§ **Information supplied**:

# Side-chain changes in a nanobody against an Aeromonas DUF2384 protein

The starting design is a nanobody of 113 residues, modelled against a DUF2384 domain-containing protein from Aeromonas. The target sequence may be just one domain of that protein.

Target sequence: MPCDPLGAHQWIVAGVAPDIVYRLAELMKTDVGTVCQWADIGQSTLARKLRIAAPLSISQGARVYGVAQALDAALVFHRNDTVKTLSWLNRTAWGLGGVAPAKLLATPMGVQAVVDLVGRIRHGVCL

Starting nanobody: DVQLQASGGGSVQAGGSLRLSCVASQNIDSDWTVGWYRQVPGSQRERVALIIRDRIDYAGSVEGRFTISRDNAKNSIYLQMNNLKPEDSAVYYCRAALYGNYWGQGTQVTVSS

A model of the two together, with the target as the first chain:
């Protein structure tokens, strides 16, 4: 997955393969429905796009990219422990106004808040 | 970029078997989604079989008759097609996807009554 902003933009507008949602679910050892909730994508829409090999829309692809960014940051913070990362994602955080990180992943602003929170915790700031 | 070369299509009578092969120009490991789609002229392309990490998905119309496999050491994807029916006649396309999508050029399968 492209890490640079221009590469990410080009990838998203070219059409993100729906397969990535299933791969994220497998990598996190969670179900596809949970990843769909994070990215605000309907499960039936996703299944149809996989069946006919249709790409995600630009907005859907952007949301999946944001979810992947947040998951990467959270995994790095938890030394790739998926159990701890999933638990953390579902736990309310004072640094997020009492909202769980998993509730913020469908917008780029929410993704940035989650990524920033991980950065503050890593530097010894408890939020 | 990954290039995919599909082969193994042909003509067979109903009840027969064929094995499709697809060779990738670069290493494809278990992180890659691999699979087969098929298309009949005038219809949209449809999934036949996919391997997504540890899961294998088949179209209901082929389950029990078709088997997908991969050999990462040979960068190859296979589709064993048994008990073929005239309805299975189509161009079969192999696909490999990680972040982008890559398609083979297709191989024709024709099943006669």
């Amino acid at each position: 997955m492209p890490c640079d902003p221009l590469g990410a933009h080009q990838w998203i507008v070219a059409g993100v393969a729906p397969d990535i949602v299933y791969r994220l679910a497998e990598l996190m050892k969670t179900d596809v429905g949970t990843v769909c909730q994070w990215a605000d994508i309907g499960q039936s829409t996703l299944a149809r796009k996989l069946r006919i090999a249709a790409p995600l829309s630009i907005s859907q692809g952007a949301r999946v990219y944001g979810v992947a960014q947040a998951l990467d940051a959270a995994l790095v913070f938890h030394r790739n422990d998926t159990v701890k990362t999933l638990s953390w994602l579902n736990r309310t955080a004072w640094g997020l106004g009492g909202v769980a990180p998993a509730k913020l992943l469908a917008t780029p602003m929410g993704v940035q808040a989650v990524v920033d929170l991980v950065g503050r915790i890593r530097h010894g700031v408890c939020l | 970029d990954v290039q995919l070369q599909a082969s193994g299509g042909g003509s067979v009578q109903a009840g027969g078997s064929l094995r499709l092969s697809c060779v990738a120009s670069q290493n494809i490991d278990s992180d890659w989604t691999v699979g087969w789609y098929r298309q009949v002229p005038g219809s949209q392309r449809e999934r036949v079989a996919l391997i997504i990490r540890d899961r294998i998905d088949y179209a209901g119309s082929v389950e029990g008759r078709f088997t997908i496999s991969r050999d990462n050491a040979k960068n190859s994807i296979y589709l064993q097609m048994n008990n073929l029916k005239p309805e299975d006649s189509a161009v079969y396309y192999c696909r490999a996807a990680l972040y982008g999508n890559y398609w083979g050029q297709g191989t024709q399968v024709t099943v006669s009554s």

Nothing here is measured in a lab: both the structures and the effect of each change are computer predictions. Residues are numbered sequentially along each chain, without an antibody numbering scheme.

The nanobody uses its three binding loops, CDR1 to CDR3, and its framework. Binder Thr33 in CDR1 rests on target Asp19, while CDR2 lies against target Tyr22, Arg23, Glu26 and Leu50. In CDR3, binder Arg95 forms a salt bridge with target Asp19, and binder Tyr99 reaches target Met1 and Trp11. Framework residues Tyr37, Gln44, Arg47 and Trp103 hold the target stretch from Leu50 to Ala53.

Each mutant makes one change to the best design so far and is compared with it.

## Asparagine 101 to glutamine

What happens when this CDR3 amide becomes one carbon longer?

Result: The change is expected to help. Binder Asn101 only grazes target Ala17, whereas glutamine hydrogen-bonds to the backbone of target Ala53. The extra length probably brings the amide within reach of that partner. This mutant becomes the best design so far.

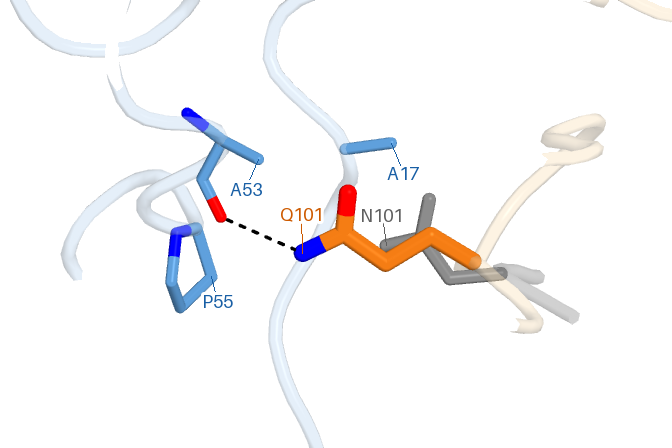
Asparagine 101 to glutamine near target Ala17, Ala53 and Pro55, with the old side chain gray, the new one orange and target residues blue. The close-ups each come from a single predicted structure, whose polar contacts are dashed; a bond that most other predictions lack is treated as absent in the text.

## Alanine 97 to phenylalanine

§ **What needs to be done**:
Please reproduce every record exactly, leaving the pictures out.

§ **Output below**:
# Side-chain changes in a nanobody against an Aeromonas DUF2384 protein

The starting design is a nanobody of 113 residues, modelled against a DUF2384 domain-containing protein from Aeromonas. The target sequence may be just one domain of that protein.

Target sequence: MPCDPLGAHQWIVAGVAPDIVYRLAELMKTDVGTVCQWADIGQSTLARKLRIAAPLSISQGARVYGVAQALDAALVFHRNDTVKTLSWLNRTAWGLGGVAPAKLLATPMGVQAVVDLVGRIRHGVCL

Starting nanobody: DVQLQASGGGSVQAGGSLRLSCVASQNIDSDWTVGWYRQVPGSQRERVALIIRDRIDYAGSVEGRFTISRDNAKNSIYLQMNNLKPEDSAVYYCRAALYGNYWGQGTQVTVSS

A model of the two together, with the target as the first chain:
């Protein structure tokens, strides 16, 4: 997955393969429905796009990219422990106004808040 | 970029078997989604079989008759097609996807009554 902003933009507008949602679910050892909730994508829409090999829309692809960014940051913070990362994602955080990180992943602003929170915790700031 | 070369299509009578092969120009490991789609002229392309990490998905119309496999050491994807029916006649396309999508050029399968 492209890490640079221009590469990410080009990838998203070219059409993100729906397969990535299933791969994220497998990598996190969670179900596809949970990843769909994070990215605000309907499960039936996703299944149809996989069946006919249709790409995600630009907005859907952007949301999946944001979810992947947040998951990467959270995994790095938890030394790739998926159990701890999933638990953390579902736990309310004072640094997020009492909202769980998993509730913020469908917008780029929410993704940035989650990524920033991980950065503050890593530097010894408890939020 | 990954290039995919599909082969193994042909003509067979109903009840027969064929094995499709697809060779990738670069290493494809278990992180890659691999699979087969098929298309009949005038219809949209449809999934036949996919391997997504540890899961294998088949179209209901082929389950029990078709088997997908991969050999990462040979960068190859296979589709064993048994008990073929005239309805299975189509161009079969192999696909490999990680972040982008890559398609083979297709191989024709024709099943006669």
């Amino acid at each position: 997955m492209p890490c640079d902003p221009l590469g990410a933009h080009q990838w998203i507008v070219a059409g993100v393969a729906p397969d990535i949602v299933y791969r994220l679910a497998e990598l996190m050892k969670t179900d596809v429905g949970t990843v769909c909730q994070w990215a605000d994508i309907g499960q039936s829409t996703l299944a149809r796009k996989l069946r006919i090999a249709a790409p995600l829309s630009i907005s859907q692809g952007a949301r999946v990219y944001g979810v992947a960014q947040a998951l990467d940051a959270a995994l790095v913070f938890h030394r790739n422990d998926t159990v701890k990362t999933l638990s953390w994602l579902n736990r309310t955080a004072w640094g997020l106004g009492g909202v769980a990180p998993a509730k913020l992943l469908a917008t780029p602003m929410g993704v940035q808040a989650v990524v920033d929170l991980v950065g503050r915790i890593r530097h010894g700031v408890c939020l | 970029d990954v290039q995919l070369q599909a082969s193994g299509g042909g003509s067979v009578q109903a009840g027969g078997s064929l094995r499709l092969s697809c060779v990738a120009s670069q290493n494809i490991d278990s992180d890659w989604t691999v699979g087969w789609y098929r298309q009949v002229p005038g219809s949209q392309r449809e999934r036949v079989a996919l391997i997504i990490r540890d899961r294998i998905d088949y179209a209901g119309s082929v389950e029990g008759r078709f088997t997908i496999s991969r050999d990462n050491a040979k960068n190859s994807i296979y589709l064993q097609m048994n008990n073929l029916k005239p309805e299975d006649s189509a161009v079969y396309y192999c696909r490999a996807a990680l972040y982008g999508n890559y398609w083979g050029q297709g191989t024709q399968v024709t099943v006669s009554s």

Nothing here is measured in a lab: both the structures and the effect of each change are computer predictions. Residues are numbered sequentially along each chain, without an antibody numbering scheme.

The nanobody uses its three binding loops, CDR1 to CDR3, and its framework. Binder Thr33 in CDR1 rests on target Asp19, while CDR2 lies against target Tyr22, Arg23, Glu26 and Leu50. In CDR3, binder Arg95 forms a salt bridge with target Asp19, and binder Tyr99 reaches target Met1 and Trp11. Framework residues Tyr37, Gln44, Arg47 and Trp103 hold the target stretch from Leu50 to Ala53.

Each mutant makes one change to the best design so far and is compared with it.

## Asparagine 101 to glutamine

What happens when this CDR3 amide becomes one carbon longer?

Result: The change is expected to help. Binder Asn101 only grazes target Ala17, whereas glutamine hydrogen-bonds to the backbone of target Ala53. The extra length probably brings the amide within reach of that partner. This mutant becomes the best design so far.

Asparagine 101 to glutamine near target Ala17, Ala53 and Pro55, with the old side chain gray, the new one orange and target residues blue. The close-ups each come from a single predicted structure, whose polar contacts are dashed; a bond that most other predictions lack is treated as absent in the text.

## Alanine 97 to phenylalanine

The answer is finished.